対象となる条件には所得基準も設けられていますが、ほとんどの学生が利用できる制度です。ここでは、学生納付特例の対象者や申請方法についてみていきましょう。
学生納付特例の対象者
学生納付特例の対象となるのは、以下の条件を満たす学生です。
・大学や大学院、短期大学、専修学校、高等専門学校、高等学校、各種学校(修業年限1年以上)などに在籍している
・学生本人の所得が基準以下または失業などの理由がある
学校は、夜間や定時制課程、通信課程も含まれ、一部の海外大学の日本分校も対象となります。そのため、ほとんどの学生が対象です。

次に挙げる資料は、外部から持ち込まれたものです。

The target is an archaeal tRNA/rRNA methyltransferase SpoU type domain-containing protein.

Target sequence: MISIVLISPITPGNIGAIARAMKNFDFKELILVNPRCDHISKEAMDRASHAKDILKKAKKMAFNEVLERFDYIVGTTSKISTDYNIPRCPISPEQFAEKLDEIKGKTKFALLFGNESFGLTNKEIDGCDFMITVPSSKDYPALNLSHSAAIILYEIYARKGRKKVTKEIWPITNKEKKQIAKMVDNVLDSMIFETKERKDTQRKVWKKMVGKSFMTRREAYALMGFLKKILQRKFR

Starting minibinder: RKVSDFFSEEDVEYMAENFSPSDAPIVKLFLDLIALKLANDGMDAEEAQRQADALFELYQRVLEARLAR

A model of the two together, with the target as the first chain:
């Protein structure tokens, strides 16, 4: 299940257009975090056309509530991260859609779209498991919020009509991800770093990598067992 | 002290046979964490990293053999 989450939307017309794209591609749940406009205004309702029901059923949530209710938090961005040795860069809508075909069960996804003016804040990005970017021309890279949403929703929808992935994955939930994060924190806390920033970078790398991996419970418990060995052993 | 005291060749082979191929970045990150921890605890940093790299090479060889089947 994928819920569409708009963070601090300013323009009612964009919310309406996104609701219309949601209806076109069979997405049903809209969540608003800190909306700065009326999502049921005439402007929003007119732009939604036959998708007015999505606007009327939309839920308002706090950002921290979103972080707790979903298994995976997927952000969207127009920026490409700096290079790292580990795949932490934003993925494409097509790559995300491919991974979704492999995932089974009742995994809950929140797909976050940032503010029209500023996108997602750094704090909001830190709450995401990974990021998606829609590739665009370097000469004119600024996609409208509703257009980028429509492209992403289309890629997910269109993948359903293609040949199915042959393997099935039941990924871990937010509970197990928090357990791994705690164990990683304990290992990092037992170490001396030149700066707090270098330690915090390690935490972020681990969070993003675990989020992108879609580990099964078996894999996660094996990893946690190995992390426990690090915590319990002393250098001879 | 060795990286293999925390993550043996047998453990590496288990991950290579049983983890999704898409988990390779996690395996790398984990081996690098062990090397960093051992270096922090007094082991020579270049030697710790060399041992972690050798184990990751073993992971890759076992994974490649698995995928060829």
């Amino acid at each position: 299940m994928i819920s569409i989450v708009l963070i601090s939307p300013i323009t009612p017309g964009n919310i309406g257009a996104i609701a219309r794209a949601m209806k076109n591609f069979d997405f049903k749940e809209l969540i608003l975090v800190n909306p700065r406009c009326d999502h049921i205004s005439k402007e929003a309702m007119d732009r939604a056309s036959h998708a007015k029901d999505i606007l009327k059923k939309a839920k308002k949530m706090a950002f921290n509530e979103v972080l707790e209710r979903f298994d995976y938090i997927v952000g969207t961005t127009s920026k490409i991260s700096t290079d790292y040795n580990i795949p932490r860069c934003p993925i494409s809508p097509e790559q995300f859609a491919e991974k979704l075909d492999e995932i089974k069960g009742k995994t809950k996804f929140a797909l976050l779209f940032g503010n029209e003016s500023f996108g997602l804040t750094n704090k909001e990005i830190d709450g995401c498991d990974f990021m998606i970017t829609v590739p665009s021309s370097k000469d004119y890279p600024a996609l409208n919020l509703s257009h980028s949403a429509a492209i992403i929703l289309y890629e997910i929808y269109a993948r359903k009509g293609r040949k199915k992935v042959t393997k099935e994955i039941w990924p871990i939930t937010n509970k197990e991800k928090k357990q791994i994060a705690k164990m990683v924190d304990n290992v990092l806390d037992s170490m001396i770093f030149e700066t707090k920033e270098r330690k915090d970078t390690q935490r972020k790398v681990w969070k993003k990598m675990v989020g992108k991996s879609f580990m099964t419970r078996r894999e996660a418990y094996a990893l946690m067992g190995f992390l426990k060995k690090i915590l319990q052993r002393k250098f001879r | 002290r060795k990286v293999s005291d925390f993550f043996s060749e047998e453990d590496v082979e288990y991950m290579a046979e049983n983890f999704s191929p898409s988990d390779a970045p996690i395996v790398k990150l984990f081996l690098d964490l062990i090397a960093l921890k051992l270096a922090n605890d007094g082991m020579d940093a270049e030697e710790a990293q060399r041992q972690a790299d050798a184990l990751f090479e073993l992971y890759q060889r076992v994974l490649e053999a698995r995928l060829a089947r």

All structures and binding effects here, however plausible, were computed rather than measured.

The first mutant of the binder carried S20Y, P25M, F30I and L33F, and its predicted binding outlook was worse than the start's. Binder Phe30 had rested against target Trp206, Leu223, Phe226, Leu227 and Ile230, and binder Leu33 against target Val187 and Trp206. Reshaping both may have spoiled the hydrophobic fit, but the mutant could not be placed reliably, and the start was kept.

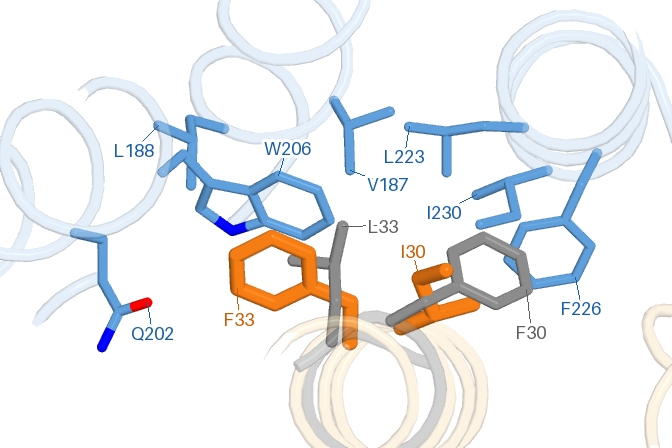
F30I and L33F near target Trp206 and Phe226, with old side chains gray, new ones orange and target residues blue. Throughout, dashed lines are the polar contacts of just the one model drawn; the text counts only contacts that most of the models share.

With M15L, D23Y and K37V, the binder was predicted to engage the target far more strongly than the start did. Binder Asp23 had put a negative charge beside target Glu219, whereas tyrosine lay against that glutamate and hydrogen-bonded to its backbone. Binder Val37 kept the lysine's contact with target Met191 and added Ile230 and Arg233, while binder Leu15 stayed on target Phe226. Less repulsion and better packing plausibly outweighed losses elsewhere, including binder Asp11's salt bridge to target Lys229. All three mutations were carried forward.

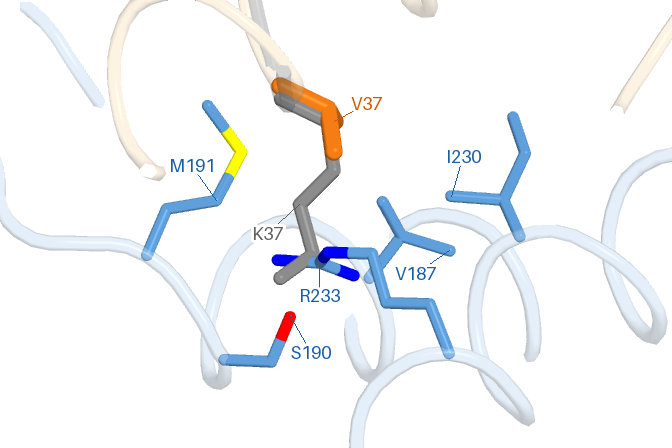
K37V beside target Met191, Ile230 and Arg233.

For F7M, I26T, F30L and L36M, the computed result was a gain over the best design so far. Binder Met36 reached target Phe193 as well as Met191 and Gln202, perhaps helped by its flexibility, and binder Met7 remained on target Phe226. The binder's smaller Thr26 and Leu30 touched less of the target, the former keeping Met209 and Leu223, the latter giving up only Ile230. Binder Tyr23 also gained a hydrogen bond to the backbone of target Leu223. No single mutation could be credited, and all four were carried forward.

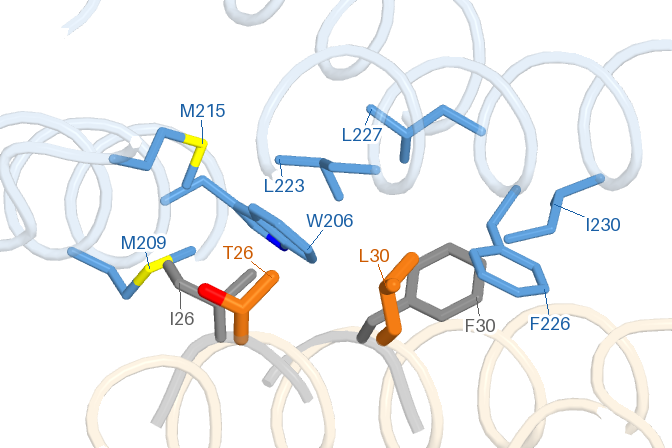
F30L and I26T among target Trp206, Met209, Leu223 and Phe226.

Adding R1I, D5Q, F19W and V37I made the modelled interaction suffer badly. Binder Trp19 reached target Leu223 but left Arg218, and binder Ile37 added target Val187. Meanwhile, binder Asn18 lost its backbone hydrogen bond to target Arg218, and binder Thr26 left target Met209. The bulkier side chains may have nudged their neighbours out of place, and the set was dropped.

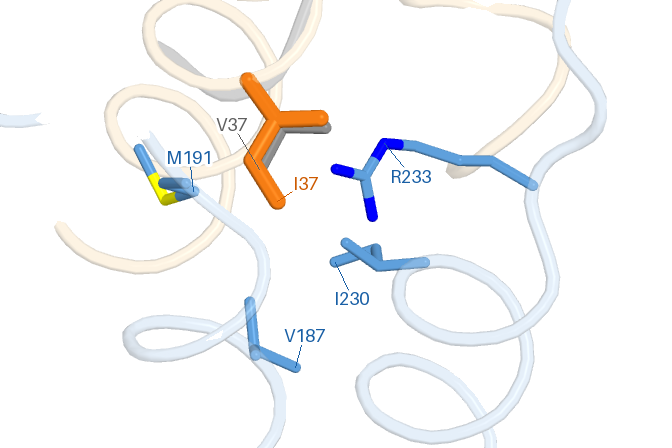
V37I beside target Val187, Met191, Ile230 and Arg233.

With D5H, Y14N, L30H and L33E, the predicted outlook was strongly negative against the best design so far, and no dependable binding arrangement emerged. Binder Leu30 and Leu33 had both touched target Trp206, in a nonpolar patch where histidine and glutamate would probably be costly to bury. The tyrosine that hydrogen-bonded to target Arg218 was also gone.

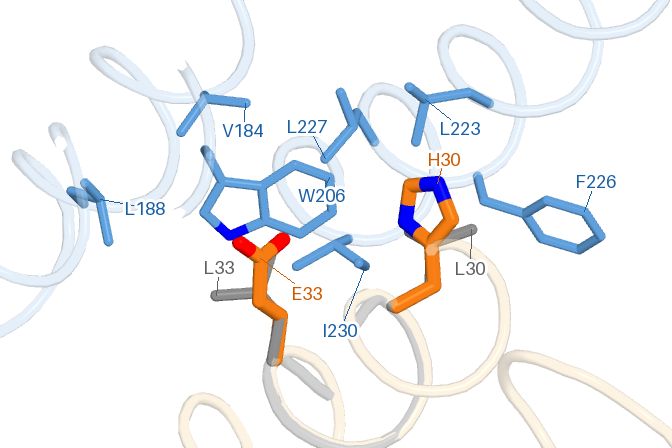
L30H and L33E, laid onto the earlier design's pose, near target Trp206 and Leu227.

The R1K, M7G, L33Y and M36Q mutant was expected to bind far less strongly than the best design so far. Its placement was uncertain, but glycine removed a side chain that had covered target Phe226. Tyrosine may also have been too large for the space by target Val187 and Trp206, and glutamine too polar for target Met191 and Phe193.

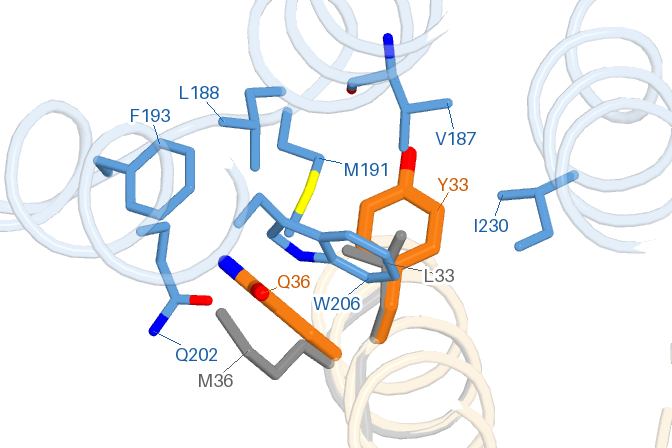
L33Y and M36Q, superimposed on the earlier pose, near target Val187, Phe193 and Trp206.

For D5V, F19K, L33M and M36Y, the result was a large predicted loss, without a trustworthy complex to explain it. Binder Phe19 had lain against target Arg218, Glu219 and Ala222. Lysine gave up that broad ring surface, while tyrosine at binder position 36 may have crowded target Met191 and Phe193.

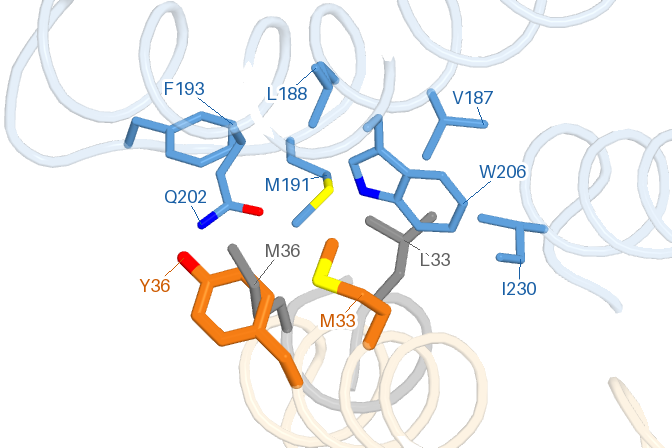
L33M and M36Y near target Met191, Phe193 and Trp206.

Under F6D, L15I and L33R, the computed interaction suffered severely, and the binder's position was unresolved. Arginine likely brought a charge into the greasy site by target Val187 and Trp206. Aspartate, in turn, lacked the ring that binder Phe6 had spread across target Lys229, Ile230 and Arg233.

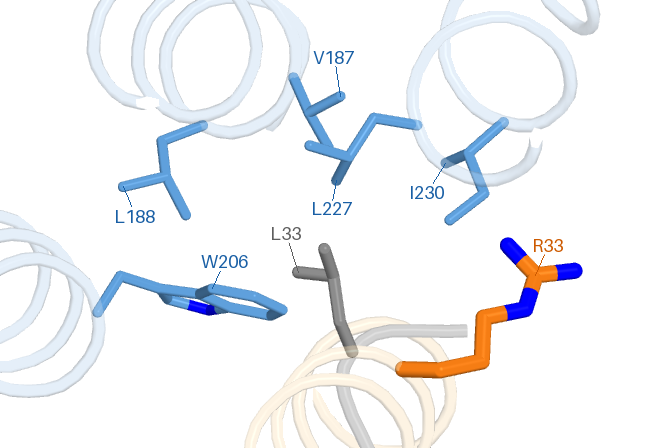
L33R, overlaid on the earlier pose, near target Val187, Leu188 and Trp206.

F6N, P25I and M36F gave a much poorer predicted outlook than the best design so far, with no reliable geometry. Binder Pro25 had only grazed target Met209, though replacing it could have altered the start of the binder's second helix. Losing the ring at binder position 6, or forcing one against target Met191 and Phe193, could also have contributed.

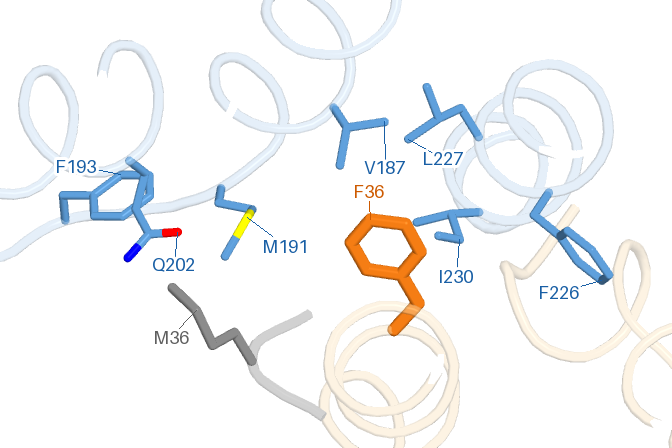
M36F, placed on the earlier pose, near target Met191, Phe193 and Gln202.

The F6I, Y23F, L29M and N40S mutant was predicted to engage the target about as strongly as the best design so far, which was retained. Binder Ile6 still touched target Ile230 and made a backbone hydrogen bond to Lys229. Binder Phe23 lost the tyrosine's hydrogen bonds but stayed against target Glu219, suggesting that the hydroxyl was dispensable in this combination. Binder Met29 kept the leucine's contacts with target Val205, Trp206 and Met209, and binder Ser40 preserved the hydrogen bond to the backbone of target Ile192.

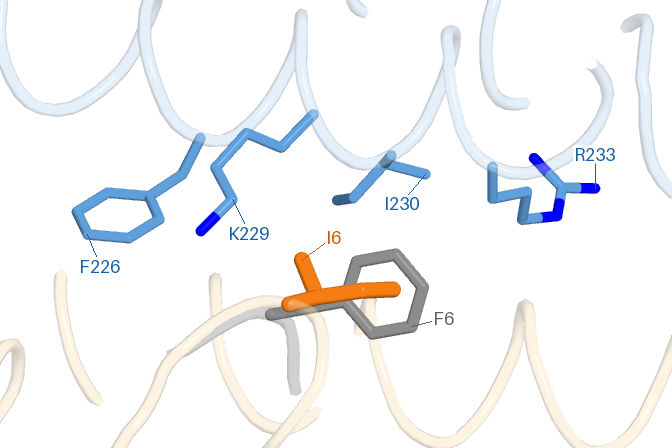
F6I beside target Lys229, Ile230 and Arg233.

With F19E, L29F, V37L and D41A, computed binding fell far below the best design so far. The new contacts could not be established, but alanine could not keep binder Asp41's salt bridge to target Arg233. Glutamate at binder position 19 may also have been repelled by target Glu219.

また、所得基準は申請者本人の所得が「128万円+{(扶養親族の数)×38万円+社会保険料控除等}」で計算した金額以下である必要があります。これらの条件を満たしている学生は、学生納付特例を利用可能です。
学生納付特例の申請方法
学生納付特例を利用する場合は、以下の必要書類を準備して申請します。
・年金手帳または基礎年金番号通知書
・学生証明書類(学生証、在学証明書など)
※退職・失業した方が申請する場合は「退職・失業したことを確認できる書類」が必要
申請用紙は日本年金機構サイトからダウンロードできます。学生納付特例の申請先は次のとおりです。
・市(区)役所・町村役場の国民年金担当窓口
・年金事務所
・在学中の学校
※「在学中の学校」は学生納付特例の代行事務の許認可を受けている場合
過去期間は申請時点から2年1ヶ月前まで申請可能です。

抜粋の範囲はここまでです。